### Record excerpts
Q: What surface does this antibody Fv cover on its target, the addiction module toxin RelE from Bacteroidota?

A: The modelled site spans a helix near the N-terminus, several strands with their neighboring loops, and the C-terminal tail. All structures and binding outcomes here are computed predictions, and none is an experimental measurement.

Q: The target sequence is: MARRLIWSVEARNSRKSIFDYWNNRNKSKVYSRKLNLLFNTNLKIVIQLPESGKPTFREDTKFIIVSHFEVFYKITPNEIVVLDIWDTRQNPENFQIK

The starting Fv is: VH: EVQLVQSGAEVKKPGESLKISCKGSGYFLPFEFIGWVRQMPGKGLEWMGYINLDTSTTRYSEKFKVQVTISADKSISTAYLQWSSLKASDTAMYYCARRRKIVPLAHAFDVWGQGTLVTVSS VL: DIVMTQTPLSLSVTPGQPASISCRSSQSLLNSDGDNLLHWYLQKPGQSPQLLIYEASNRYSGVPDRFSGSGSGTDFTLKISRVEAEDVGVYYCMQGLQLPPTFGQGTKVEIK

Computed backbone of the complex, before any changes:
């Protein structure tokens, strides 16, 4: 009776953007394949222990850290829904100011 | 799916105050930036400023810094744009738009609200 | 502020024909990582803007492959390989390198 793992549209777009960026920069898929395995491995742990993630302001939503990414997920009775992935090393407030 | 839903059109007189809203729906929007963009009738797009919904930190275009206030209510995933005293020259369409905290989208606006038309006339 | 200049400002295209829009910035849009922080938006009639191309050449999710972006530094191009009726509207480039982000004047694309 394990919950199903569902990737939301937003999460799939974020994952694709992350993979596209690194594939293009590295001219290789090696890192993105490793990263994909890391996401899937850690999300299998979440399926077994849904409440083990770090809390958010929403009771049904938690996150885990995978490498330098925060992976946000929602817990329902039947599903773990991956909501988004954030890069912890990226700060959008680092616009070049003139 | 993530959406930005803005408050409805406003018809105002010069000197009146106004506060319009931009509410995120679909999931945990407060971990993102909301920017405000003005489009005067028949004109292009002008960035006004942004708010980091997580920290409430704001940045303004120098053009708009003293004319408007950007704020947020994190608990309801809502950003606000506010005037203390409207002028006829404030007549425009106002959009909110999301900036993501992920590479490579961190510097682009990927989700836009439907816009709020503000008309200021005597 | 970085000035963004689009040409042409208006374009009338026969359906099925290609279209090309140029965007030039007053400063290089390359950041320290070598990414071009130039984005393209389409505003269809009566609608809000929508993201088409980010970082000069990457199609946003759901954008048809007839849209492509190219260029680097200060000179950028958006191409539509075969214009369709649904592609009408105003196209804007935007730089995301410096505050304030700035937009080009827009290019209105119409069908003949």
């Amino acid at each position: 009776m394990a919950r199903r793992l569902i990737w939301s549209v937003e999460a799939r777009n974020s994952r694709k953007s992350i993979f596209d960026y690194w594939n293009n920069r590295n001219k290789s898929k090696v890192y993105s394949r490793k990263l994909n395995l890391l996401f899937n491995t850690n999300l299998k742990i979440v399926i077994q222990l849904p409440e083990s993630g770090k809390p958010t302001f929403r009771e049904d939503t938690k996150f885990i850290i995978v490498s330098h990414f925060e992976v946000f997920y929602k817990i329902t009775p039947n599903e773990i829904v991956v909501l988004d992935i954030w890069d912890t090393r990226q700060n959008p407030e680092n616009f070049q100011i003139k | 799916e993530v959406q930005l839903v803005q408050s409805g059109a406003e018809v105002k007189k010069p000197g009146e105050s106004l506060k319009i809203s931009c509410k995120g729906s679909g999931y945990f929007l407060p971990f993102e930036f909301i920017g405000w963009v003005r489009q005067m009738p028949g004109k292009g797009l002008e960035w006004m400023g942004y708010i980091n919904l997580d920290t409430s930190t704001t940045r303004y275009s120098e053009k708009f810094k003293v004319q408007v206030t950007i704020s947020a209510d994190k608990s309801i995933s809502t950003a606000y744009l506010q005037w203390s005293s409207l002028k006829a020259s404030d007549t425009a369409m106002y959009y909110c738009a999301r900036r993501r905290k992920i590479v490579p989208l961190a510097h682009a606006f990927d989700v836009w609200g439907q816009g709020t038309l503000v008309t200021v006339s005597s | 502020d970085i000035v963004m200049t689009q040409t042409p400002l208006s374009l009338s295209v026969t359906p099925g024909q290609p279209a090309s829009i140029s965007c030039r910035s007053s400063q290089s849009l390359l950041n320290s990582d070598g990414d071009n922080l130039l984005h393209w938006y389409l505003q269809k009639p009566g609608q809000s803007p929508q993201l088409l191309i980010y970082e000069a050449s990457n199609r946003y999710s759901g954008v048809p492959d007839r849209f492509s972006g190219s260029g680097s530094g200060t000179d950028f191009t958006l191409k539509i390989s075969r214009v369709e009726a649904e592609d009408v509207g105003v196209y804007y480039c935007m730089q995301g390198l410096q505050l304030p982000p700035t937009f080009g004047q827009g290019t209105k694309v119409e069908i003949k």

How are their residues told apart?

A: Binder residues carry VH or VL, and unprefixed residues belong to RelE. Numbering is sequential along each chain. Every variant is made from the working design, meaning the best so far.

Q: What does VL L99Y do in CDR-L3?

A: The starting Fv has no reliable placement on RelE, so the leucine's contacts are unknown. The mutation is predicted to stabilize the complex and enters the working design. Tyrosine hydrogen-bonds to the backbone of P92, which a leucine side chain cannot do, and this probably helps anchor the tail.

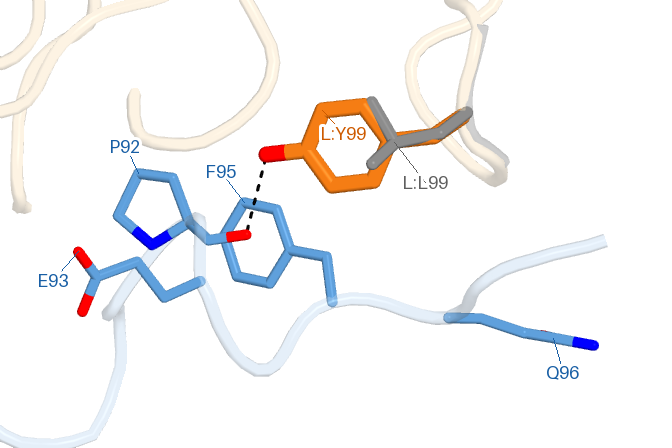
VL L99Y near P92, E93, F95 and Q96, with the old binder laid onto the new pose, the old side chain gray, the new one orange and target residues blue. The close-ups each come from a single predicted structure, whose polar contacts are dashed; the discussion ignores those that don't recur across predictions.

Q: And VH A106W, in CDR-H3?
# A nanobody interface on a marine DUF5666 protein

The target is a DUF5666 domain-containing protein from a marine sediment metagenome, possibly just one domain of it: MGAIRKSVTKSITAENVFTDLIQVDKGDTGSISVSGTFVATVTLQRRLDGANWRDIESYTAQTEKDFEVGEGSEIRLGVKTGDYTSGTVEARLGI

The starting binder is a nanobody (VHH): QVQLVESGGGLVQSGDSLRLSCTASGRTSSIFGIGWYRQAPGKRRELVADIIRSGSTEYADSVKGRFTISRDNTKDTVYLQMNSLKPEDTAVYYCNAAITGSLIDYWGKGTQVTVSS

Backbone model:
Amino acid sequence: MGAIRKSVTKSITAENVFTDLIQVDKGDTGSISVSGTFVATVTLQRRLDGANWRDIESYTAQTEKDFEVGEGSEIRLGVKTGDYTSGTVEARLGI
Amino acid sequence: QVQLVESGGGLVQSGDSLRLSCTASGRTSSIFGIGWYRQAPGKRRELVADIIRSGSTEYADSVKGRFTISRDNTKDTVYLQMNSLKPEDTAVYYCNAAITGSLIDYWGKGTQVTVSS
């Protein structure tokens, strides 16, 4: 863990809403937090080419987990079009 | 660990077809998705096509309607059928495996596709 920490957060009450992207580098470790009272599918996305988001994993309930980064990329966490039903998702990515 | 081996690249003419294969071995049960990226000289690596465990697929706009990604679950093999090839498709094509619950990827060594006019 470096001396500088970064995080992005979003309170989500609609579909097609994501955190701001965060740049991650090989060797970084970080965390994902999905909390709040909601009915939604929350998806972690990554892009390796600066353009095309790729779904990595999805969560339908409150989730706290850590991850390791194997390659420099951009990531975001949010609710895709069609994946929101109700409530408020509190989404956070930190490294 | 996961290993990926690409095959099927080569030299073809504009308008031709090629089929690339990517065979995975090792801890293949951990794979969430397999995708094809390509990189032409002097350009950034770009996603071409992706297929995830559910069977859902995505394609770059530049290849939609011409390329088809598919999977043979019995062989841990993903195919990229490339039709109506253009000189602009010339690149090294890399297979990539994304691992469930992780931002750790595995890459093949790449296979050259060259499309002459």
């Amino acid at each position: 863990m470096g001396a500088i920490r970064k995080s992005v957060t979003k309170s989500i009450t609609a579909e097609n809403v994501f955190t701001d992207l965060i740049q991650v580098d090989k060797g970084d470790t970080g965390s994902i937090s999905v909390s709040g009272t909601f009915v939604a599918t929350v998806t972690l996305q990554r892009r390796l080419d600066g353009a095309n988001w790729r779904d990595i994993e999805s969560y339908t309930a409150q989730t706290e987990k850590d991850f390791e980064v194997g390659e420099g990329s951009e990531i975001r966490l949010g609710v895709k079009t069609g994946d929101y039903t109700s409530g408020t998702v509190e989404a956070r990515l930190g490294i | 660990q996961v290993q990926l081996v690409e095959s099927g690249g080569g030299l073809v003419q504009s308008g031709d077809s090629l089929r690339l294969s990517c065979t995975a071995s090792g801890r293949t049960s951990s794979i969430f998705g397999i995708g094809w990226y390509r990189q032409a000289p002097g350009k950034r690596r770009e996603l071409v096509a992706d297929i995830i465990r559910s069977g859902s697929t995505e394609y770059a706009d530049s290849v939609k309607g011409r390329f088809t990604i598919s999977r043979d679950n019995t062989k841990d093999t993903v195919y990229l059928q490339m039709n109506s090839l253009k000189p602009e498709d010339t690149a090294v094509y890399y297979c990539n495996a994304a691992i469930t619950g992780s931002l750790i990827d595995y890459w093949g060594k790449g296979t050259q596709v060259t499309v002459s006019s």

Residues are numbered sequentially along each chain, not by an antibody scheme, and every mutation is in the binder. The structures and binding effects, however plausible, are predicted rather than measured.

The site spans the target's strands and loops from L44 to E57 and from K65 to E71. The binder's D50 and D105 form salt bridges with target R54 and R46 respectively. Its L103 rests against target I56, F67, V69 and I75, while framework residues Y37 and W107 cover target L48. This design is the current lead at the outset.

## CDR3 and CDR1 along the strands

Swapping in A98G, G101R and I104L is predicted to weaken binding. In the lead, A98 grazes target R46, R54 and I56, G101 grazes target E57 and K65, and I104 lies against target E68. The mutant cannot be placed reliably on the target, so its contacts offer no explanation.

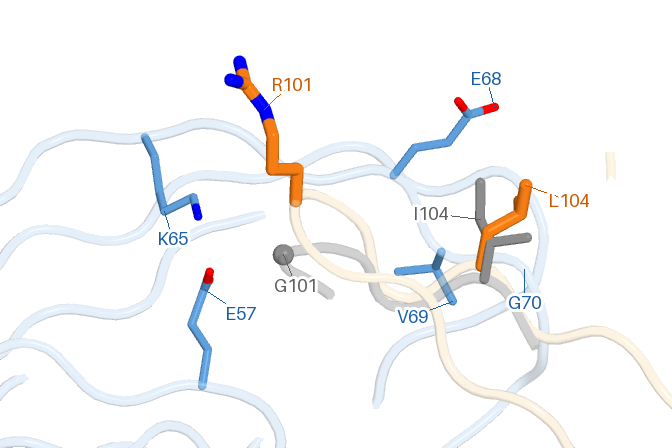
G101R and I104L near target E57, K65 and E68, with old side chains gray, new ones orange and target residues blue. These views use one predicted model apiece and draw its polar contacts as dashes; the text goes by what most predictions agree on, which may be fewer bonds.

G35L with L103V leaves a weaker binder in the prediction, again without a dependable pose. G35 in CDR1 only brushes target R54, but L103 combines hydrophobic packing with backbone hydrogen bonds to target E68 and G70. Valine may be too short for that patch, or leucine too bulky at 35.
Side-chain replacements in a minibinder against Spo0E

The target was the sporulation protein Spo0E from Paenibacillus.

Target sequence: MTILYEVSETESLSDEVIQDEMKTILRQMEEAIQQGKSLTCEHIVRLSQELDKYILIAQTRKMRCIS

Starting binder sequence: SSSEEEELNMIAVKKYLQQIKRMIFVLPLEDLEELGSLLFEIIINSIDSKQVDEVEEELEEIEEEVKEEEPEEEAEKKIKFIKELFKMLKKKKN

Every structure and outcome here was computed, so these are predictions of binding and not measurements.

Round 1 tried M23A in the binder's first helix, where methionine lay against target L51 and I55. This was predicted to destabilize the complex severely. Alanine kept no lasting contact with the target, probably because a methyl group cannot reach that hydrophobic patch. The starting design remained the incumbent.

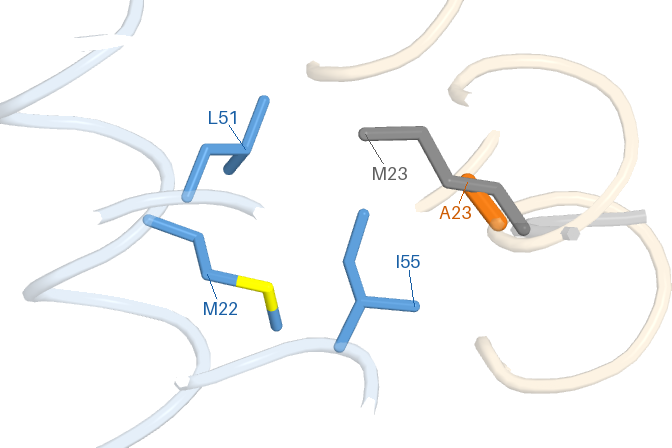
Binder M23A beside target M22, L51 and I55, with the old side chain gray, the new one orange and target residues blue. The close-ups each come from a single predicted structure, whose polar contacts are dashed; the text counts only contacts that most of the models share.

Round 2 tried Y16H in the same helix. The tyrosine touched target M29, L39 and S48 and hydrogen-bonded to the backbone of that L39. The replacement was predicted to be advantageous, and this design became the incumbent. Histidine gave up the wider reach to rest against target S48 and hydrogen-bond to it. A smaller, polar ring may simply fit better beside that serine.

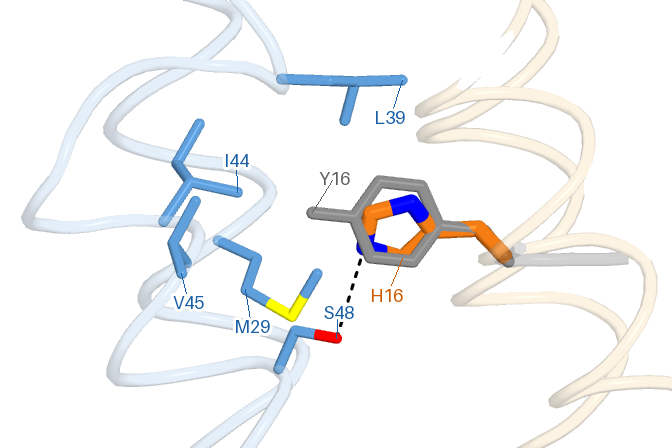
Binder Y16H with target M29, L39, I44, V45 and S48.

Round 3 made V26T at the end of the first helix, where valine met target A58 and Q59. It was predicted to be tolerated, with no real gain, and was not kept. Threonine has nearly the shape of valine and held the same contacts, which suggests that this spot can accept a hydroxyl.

### Exercise prompt
Among the lines above, list those that contain the word "marine".

### Completed exercise
# A nanobody interface on a marine DUF5666 protein
The target is a DUF5666 domain-containing protein from a marine sediment metagenome, possibly just one domain of it: MGAIRKSVTKSITAENVFTDLIQVDKGDTGSISVSGTFVATVTLQRRLDGANWRDIESYTAQTEKDFEVGEGSEIRLGVKTGDYTSGTVEARLGI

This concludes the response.